══ Data records ══

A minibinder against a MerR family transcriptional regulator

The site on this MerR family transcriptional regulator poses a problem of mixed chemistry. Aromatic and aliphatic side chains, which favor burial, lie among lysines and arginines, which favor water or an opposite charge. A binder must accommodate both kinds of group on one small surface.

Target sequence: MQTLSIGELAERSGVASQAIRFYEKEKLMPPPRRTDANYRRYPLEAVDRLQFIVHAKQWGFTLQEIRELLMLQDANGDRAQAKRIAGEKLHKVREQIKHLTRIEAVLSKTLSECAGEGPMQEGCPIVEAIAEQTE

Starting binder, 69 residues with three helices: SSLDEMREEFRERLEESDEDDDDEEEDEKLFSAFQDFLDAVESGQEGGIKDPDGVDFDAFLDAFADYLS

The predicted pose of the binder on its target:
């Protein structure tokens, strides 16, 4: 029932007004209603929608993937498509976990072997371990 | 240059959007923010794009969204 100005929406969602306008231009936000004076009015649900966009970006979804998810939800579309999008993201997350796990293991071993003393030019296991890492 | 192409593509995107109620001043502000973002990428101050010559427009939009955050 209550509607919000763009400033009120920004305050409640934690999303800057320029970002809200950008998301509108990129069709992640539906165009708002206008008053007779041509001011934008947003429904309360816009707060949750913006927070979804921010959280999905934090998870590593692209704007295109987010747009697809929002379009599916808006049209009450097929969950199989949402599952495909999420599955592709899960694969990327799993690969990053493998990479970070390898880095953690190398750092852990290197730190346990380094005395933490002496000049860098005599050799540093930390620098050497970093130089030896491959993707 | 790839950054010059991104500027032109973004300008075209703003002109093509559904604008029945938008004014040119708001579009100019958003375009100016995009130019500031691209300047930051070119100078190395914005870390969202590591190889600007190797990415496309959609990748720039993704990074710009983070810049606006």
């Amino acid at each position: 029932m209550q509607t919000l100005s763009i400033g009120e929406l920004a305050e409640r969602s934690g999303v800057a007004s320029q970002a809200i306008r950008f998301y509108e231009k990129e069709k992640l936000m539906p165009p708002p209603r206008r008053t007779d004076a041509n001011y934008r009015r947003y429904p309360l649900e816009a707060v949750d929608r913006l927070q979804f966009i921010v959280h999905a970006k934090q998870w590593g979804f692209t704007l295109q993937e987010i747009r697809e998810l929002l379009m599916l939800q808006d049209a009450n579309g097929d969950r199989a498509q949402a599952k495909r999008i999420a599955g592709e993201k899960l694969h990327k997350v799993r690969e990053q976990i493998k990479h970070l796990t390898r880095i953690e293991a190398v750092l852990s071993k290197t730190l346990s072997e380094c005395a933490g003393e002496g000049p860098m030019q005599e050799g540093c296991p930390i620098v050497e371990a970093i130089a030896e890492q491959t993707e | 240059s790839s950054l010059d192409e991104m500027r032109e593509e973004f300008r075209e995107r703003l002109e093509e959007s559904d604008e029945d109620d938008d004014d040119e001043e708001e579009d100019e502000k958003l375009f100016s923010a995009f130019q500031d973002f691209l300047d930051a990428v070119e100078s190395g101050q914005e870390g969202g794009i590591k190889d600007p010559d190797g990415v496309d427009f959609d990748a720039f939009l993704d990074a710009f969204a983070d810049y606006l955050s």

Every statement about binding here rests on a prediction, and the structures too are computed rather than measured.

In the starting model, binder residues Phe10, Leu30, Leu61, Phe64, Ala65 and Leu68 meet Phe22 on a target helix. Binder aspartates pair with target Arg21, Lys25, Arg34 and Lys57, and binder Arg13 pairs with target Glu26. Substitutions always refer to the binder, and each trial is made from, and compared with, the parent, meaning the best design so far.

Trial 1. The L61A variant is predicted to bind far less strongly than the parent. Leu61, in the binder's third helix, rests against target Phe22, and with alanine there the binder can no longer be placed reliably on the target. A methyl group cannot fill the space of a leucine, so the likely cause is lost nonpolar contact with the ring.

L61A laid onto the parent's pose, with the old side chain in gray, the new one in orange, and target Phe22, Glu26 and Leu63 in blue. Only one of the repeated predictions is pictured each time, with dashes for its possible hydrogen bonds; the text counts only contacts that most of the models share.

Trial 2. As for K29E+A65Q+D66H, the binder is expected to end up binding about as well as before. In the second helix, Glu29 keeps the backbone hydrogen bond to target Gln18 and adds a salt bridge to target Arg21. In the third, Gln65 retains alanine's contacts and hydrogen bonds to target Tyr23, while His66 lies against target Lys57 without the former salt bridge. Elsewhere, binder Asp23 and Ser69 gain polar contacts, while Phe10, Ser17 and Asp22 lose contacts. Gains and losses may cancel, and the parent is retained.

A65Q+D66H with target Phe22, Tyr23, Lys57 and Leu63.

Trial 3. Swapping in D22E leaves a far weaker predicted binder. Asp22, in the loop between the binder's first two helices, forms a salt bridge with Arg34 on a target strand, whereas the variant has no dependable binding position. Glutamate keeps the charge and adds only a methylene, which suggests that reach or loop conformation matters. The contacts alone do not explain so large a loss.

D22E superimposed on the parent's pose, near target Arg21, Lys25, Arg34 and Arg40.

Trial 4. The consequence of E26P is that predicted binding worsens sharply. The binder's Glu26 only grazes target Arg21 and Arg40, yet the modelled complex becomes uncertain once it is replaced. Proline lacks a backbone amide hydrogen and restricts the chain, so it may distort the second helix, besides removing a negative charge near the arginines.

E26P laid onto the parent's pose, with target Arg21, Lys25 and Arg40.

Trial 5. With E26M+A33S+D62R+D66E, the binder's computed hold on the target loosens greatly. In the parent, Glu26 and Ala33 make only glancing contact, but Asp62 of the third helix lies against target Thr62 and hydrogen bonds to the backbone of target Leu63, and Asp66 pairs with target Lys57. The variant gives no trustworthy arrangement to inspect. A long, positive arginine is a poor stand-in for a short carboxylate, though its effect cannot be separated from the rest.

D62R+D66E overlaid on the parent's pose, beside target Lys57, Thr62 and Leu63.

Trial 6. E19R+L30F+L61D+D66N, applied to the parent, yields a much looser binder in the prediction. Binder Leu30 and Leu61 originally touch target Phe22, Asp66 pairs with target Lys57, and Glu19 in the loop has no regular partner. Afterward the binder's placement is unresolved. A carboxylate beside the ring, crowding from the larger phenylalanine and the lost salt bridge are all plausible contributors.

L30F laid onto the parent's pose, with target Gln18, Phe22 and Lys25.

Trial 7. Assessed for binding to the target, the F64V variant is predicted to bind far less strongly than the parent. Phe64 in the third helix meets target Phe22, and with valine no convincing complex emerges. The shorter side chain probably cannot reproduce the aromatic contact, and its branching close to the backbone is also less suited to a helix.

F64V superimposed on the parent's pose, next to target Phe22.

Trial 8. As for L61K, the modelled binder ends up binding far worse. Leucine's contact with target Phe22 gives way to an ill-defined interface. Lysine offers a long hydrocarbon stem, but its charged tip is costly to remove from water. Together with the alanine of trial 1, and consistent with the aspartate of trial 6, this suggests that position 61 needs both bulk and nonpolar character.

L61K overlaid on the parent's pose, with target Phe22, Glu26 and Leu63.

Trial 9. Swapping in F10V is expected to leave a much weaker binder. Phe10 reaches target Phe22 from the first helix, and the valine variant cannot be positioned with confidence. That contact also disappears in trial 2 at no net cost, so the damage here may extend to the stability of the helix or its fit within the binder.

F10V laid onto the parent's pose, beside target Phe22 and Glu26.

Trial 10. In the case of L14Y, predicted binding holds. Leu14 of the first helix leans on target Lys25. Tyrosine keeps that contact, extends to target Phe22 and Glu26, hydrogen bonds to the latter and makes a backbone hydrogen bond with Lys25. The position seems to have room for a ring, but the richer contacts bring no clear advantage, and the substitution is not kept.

═══
══ Data records ══

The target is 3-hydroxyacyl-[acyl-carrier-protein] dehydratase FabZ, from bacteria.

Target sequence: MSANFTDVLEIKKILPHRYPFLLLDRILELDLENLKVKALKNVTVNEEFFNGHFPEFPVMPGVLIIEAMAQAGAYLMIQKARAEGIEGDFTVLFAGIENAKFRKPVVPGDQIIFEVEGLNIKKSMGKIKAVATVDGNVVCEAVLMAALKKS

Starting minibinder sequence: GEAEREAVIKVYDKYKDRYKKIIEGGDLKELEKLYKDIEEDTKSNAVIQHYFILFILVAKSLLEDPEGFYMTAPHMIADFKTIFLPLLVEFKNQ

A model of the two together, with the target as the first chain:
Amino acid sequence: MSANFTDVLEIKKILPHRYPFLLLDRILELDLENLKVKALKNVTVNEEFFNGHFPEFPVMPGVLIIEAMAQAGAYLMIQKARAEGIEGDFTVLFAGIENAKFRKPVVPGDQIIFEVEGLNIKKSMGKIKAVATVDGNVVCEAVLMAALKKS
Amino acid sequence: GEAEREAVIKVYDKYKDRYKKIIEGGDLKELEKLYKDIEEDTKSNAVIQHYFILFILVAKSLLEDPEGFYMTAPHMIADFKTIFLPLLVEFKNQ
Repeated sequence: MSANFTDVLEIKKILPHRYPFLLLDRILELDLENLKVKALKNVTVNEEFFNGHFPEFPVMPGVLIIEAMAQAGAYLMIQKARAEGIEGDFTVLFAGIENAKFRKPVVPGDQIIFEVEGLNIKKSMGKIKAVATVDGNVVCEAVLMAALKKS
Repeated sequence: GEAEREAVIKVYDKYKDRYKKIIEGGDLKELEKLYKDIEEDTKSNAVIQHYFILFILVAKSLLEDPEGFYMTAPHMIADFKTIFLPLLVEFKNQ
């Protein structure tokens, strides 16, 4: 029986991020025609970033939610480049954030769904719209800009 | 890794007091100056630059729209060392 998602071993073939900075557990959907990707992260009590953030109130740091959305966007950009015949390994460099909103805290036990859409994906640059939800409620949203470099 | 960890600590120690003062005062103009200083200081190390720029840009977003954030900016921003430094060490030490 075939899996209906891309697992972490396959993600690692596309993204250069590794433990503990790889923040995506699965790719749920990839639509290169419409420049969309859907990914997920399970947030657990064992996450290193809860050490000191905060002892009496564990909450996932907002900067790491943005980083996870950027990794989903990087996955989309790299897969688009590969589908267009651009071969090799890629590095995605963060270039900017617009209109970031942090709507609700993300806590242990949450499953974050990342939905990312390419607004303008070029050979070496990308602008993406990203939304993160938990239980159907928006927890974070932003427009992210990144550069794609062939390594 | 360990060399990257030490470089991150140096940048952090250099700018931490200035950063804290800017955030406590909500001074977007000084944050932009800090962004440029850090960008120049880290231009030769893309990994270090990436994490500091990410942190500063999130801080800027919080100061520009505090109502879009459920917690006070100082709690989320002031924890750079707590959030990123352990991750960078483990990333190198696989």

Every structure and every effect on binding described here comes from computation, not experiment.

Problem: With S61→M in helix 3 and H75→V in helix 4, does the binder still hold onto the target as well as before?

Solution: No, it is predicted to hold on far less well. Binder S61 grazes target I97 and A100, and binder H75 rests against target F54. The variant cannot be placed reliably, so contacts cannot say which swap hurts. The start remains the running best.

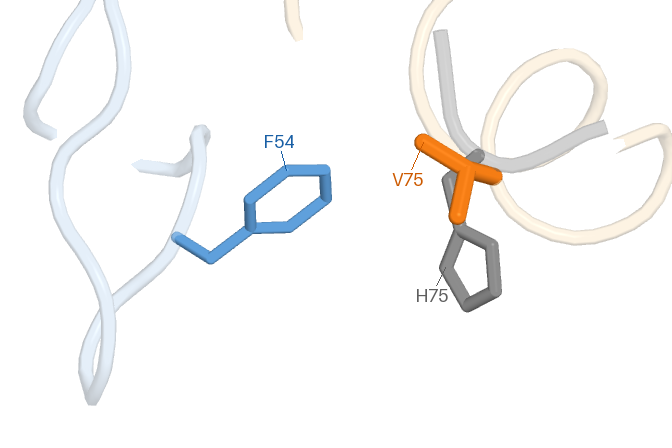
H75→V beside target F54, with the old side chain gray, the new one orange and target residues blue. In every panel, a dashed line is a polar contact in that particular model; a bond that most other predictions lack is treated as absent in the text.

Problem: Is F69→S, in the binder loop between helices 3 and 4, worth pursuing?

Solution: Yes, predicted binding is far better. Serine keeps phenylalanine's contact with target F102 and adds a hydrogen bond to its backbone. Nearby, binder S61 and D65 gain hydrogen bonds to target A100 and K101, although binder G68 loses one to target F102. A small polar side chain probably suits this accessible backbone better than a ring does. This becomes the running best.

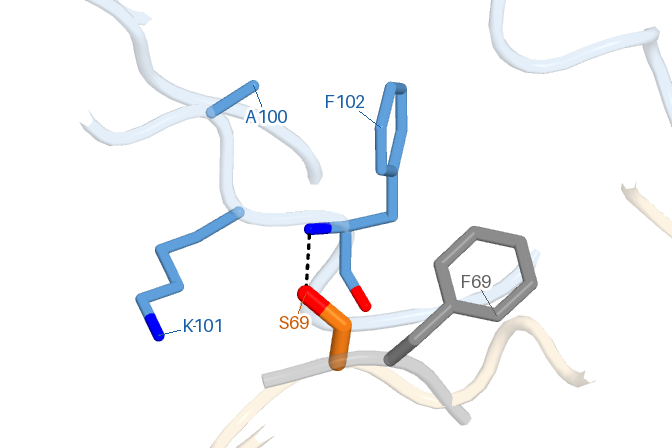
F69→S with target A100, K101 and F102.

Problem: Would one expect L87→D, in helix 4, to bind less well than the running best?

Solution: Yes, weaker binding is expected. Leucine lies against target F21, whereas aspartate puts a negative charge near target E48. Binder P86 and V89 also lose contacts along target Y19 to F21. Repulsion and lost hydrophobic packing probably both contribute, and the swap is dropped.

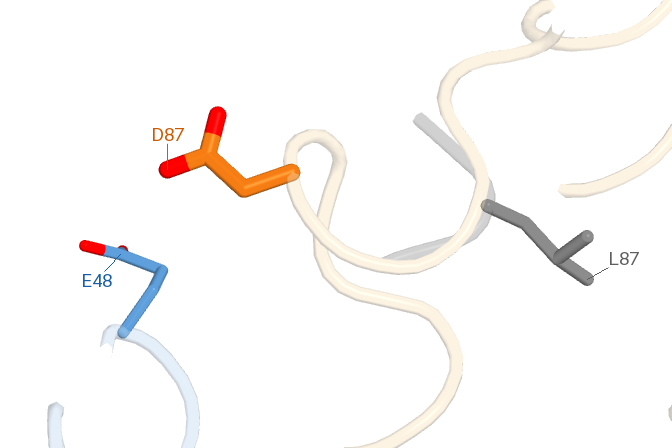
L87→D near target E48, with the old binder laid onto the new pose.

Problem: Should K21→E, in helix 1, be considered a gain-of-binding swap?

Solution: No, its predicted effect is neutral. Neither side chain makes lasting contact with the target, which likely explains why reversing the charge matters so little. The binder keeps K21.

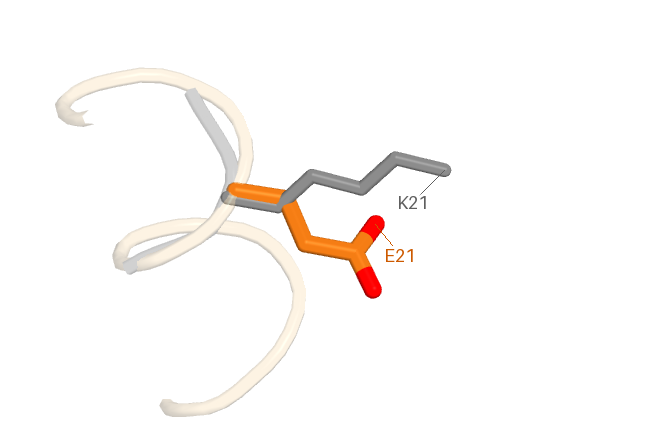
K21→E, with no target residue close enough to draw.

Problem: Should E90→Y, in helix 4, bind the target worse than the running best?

═══
══ Data records ══

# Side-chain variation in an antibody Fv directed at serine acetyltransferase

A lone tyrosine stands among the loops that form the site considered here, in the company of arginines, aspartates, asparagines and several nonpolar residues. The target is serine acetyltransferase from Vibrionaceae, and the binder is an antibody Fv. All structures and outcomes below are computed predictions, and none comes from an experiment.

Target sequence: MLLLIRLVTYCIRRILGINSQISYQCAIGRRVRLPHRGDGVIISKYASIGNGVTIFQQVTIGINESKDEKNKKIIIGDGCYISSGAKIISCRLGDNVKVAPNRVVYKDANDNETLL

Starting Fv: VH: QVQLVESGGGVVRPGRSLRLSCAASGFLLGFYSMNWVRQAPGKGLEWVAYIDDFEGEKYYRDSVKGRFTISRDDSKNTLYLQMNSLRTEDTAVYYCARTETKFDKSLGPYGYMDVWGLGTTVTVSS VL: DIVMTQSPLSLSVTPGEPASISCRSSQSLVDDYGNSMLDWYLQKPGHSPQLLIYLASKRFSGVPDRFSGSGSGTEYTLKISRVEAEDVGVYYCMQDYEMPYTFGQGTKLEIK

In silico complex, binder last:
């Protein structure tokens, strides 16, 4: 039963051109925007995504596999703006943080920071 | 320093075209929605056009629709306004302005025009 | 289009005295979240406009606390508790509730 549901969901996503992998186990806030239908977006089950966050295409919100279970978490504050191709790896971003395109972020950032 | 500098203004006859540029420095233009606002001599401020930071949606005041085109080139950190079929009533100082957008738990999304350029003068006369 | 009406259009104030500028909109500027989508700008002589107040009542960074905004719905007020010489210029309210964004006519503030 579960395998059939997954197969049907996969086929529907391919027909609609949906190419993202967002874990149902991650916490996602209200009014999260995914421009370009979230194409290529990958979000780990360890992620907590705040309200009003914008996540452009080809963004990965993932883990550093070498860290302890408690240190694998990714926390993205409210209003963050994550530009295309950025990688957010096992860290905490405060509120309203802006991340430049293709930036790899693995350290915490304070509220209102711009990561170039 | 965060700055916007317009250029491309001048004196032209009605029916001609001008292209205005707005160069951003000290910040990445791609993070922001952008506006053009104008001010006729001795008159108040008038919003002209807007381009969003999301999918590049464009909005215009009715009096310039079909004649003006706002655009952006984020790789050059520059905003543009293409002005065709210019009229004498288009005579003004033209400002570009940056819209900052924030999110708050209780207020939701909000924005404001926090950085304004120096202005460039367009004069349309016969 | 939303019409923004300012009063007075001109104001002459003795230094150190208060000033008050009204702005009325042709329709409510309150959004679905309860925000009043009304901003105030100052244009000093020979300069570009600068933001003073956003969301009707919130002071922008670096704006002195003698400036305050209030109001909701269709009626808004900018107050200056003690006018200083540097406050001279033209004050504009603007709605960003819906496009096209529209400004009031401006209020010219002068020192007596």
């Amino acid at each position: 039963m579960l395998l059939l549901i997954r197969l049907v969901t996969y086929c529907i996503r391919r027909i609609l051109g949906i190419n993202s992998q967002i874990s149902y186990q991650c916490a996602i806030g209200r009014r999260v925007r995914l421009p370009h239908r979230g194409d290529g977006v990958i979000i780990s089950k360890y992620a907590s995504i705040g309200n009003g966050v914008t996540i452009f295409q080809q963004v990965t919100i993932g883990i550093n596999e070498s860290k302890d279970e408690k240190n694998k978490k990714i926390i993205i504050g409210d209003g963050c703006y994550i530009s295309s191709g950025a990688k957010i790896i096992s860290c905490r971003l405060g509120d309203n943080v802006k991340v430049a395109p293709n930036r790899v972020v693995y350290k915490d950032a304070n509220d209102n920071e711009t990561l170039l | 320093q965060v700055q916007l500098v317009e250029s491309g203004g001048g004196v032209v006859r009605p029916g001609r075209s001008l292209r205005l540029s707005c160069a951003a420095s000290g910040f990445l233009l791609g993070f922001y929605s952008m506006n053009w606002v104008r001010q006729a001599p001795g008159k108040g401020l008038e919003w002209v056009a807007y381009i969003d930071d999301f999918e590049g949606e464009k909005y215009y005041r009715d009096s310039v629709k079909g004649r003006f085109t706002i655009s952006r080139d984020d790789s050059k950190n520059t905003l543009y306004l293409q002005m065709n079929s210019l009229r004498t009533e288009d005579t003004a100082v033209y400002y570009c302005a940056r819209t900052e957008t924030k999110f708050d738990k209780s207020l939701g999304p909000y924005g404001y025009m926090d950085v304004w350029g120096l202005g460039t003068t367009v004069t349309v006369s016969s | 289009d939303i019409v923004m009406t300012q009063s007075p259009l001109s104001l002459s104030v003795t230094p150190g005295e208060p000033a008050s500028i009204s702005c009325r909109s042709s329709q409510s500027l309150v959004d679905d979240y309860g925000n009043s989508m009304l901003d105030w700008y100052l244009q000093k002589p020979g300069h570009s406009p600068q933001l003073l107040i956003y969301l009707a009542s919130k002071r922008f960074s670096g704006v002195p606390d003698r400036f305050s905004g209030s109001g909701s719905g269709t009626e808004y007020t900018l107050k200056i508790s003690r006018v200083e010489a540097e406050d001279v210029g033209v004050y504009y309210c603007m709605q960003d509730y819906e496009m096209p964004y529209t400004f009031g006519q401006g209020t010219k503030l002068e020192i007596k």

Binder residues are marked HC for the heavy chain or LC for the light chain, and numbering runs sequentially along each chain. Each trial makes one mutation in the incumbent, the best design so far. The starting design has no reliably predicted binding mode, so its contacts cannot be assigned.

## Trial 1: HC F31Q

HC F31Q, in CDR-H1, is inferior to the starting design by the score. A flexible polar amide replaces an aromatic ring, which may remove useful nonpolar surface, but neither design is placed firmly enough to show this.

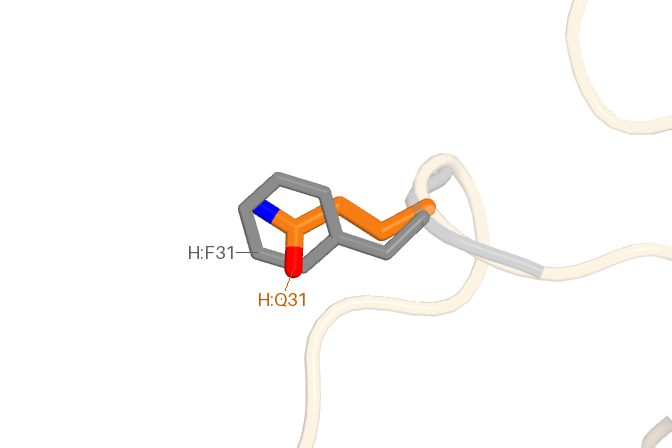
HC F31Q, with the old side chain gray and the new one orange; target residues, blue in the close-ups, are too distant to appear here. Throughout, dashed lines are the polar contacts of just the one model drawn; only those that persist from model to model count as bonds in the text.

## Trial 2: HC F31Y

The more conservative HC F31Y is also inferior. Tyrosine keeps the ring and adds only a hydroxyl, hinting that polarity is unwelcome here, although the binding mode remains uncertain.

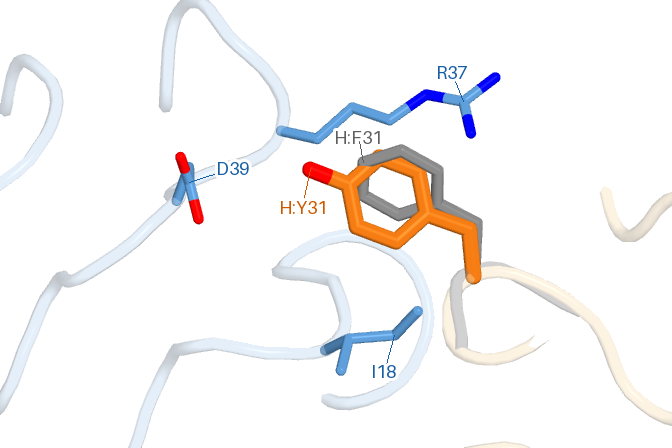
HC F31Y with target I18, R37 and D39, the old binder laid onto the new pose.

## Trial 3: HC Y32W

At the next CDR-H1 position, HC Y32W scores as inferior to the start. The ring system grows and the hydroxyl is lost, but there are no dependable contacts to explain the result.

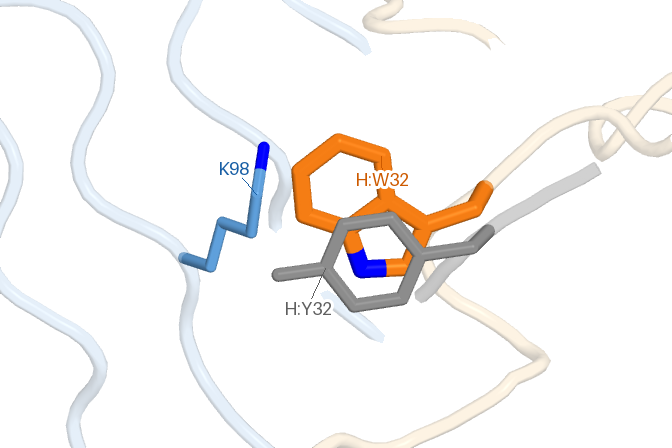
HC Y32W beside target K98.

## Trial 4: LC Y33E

═══

Work required
When the line with "Trial 9. Swapping" is reached in the data above, begin copying, and stop after the line with "F10V laid onto"; copy each line exactly, both ends included.

Your response
Trial 9. Swapping in F10V is expected to leave a much weaker binder. Phe10 reaches target Phe22 from the first helix, and the valine variant cannot be positioned with confidence. That contact also disappears in trial 2 at no net cost, so the damage here may extend to the stability of the helix or its fit within the binder.

F10V laid onto the parent's pose, beside target Phe22 and Glu26.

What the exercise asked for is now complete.